There are many other genetic codes listed at bioinformatics.org which can be used as input strings. In general, DNA has four nucleotides: "A", "C", "G", and "T". Thus, instead of one qubit like in this notebook, two qubits are required to encode the nucleotides. However, the asymptotic amount of quantum bits for encoding the whole sequence of length $N$ is still in the order of $\log{N}$, which is exponentially small.
The technique of using circuit inversion to measure how close two quantum states has been used in many literature. For example, it is used for Quantum Kernel Estimation in Havlicek et al., 2018 for supervised learning. The idea of using quantum superposition to encode bistrings appeared in Quantum Fingerprinting where a quantum exponential advantage is shown for a communication task of comparing two bitstrings.
The intuition of why combining a circuit which creates a quantum state with another circuit which is the inverted circuit of creating another quantum state can be used to measure how close two quantum states is as follow.
All operations (except measurements) in quantum computers are unitary and hence, distance preserving. This means if we apply the same operation (or, circuit) to two states that are similar, the resulting states will also be similar. All those operations are also reversible, that means, if we know a circuit $C$ to create a particular quantum state $|\phi\rangle$ from the all-zero state, we can also design the circuit $C'$ that transforms back the quantum state $|\phi\rangle$ to the all-zero state. Now, if we apply $C'$ to a quantum state $|\psi\rangle$ which is similar to $|\phi\rangle$, we will obtain a quantum state which is also similar to the all-zero state. The distance of the resulting state to the all-zero state is the same as the distance between $|\phi\rangle$ and $|\psi\rangle$.

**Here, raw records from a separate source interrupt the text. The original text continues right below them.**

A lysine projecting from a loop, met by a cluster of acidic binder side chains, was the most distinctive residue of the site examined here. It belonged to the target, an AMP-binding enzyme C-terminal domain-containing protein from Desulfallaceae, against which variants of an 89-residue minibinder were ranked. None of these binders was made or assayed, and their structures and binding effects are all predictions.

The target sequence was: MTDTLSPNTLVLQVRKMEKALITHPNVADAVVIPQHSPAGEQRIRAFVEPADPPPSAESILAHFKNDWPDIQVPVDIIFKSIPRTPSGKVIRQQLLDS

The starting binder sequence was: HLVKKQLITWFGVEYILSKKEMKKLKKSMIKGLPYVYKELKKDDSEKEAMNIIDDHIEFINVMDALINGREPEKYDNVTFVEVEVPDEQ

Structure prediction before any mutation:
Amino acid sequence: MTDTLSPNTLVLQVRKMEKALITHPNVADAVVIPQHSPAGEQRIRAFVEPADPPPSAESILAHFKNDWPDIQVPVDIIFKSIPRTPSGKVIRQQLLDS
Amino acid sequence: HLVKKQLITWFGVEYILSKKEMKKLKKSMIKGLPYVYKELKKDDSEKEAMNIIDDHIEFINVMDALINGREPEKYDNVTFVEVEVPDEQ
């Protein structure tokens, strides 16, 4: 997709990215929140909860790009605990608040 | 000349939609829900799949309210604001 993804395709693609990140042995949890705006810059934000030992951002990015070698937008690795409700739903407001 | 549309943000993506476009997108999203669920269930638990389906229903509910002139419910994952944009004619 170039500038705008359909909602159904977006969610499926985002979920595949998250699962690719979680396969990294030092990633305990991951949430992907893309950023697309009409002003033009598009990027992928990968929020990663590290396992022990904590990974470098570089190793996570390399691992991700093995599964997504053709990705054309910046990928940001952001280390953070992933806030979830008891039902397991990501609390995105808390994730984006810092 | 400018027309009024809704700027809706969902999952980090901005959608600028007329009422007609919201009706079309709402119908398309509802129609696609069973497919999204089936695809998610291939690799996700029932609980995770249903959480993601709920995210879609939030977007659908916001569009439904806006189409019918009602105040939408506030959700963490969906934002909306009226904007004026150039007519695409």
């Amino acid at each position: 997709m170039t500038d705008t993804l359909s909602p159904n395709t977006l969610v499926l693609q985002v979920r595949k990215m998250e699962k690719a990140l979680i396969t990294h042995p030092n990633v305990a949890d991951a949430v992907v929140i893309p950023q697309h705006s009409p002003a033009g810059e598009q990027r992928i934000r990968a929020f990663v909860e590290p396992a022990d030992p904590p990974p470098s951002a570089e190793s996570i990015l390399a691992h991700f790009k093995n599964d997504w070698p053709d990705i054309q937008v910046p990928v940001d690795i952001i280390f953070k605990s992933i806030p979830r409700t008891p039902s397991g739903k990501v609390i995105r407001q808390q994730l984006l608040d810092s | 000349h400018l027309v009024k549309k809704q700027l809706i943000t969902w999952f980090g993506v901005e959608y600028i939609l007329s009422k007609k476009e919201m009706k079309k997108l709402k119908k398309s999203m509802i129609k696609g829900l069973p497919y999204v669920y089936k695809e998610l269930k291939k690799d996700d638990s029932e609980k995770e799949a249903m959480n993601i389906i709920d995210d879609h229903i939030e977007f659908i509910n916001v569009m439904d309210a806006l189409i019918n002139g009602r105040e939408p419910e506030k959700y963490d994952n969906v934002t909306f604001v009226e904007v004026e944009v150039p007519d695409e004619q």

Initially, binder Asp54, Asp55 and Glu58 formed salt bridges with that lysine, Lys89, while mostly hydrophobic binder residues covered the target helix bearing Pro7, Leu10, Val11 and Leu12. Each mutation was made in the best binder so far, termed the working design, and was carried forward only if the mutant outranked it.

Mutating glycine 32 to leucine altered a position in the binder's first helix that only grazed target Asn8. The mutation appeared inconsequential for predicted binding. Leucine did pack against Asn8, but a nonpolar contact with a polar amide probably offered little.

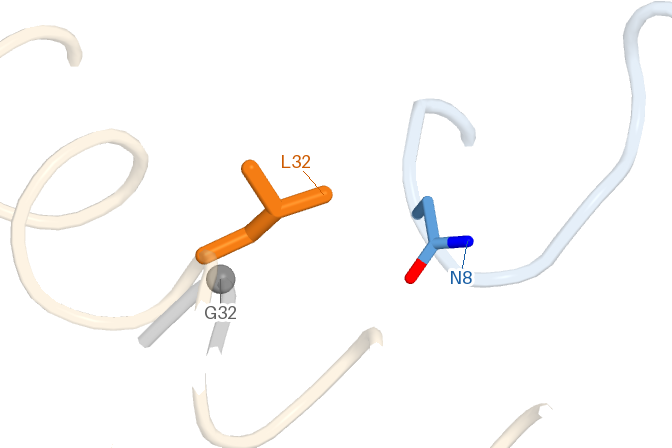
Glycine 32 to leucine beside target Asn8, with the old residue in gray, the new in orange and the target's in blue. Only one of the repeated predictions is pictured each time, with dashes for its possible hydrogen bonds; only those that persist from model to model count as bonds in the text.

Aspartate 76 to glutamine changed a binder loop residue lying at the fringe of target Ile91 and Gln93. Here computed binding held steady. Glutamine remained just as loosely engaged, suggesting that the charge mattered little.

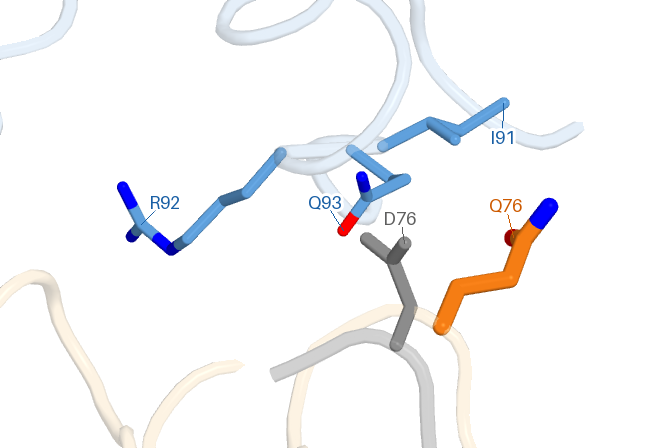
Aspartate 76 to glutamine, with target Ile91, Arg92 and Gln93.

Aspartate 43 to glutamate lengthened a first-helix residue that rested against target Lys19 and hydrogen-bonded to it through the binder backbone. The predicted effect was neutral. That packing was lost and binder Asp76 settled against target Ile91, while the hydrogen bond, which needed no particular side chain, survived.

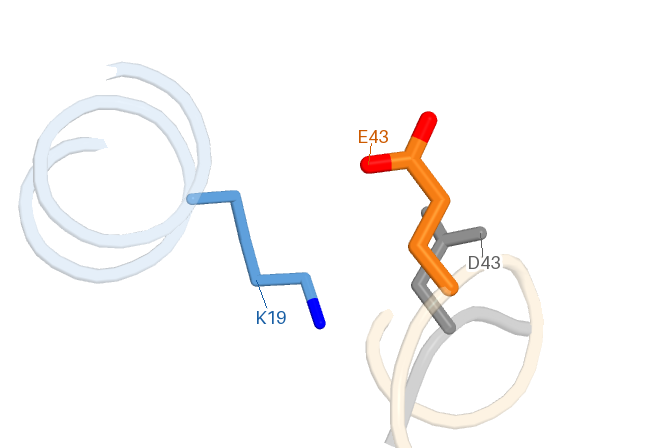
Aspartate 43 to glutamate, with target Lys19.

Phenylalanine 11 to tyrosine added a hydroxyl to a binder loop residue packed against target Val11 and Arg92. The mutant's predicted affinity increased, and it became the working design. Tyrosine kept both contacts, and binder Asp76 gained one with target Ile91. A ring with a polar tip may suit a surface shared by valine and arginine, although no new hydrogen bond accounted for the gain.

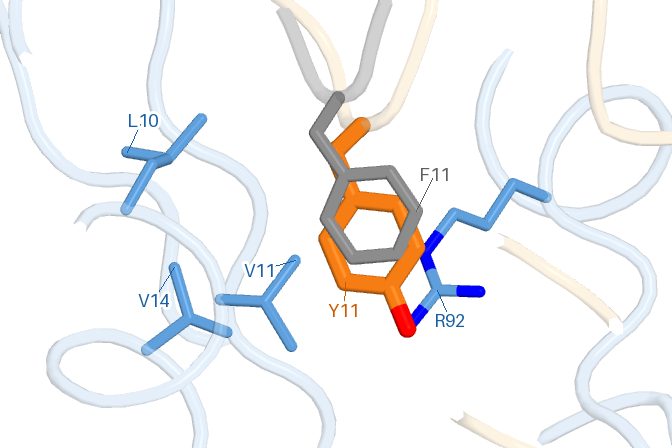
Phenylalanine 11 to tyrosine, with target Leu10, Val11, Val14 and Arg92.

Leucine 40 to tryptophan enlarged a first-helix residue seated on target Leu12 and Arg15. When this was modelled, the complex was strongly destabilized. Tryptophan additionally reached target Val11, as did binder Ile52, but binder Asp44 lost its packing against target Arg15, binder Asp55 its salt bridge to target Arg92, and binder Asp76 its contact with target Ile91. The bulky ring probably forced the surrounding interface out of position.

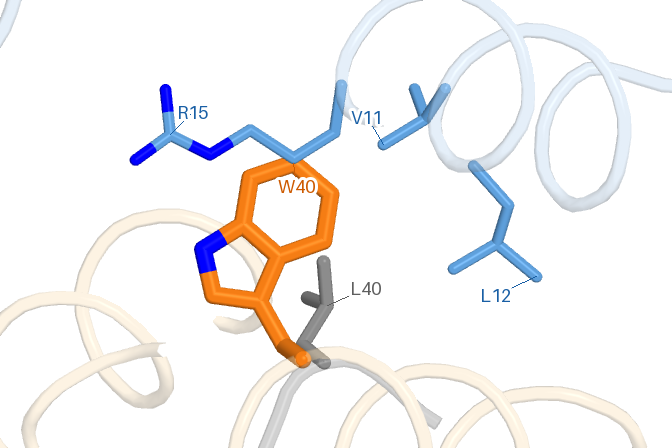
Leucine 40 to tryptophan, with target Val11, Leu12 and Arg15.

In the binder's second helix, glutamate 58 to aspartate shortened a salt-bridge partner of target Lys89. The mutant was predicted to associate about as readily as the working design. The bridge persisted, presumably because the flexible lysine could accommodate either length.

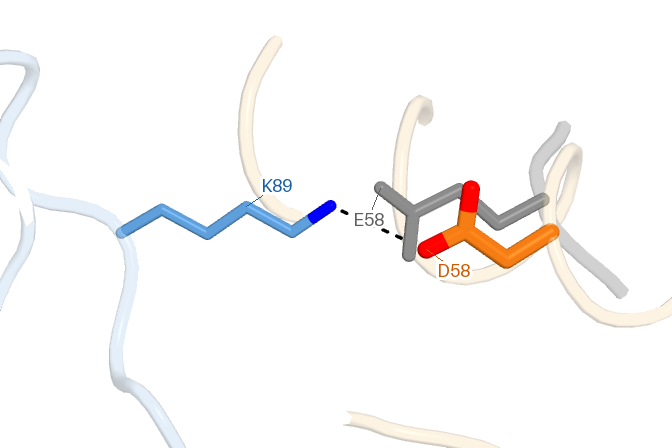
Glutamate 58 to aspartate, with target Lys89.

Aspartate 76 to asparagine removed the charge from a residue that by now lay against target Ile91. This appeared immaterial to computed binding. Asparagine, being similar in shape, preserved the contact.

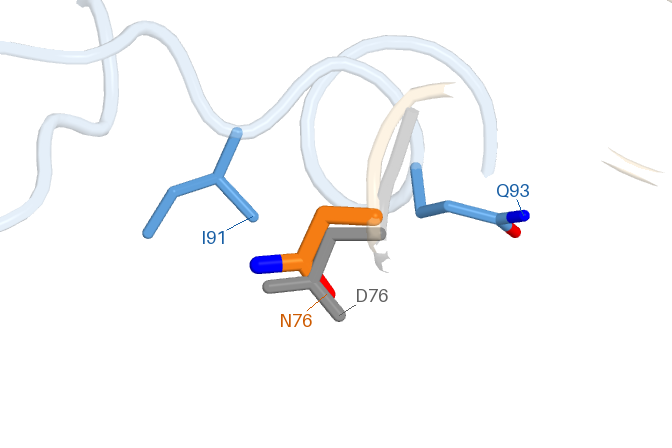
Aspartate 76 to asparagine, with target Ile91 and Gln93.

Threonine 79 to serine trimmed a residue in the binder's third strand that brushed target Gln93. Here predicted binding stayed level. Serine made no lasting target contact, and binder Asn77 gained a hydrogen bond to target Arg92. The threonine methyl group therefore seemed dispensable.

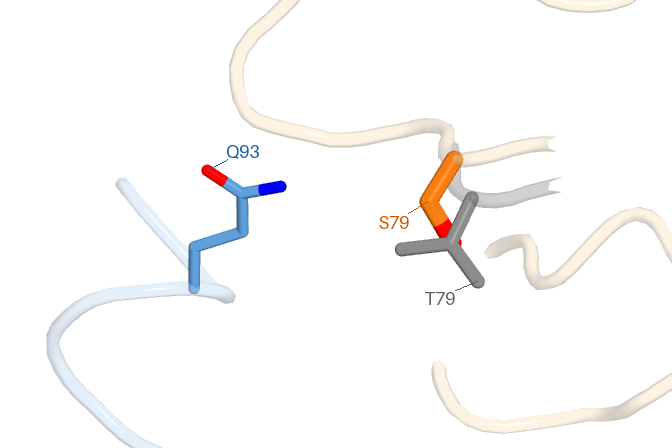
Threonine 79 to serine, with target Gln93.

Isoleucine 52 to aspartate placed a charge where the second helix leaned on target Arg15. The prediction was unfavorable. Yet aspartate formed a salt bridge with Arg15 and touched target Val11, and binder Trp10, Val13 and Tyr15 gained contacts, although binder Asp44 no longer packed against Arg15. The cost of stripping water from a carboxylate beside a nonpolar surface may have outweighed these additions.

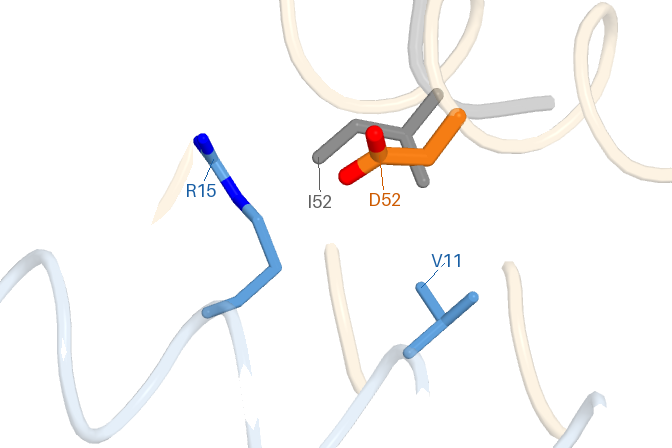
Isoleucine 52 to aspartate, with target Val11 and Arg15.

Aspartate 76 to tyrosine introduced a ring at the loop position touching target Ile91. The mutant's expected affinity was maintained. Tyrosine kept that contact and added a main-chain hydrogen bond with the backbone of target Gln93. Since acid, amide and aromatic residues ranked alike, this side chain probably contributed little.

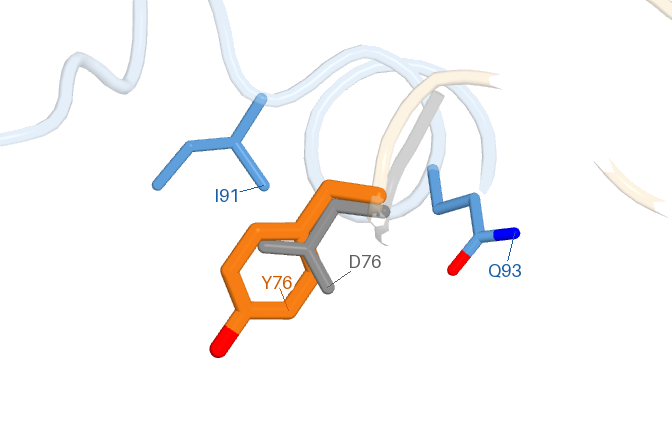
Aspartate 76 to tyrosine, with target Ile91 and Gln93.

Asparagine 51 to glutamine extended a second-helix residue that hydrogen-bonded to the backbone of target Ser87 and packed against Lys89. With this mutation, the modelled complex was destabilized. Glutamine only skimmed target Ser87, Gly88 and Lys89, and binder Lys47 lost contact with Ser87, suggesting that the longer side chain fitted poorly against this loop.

We can notice that the similarity of two different quantum states can be very close to zero, and thus making difficult to find the discrepancies. However, we can use encoding techniques, such as, by employing repetition code, to guarantee that different quantum states are separated far enough. In general, we can exploit error correcting codes, such as, Justesen code, or locality-sensitive hashing to encode bitstrings efficiently.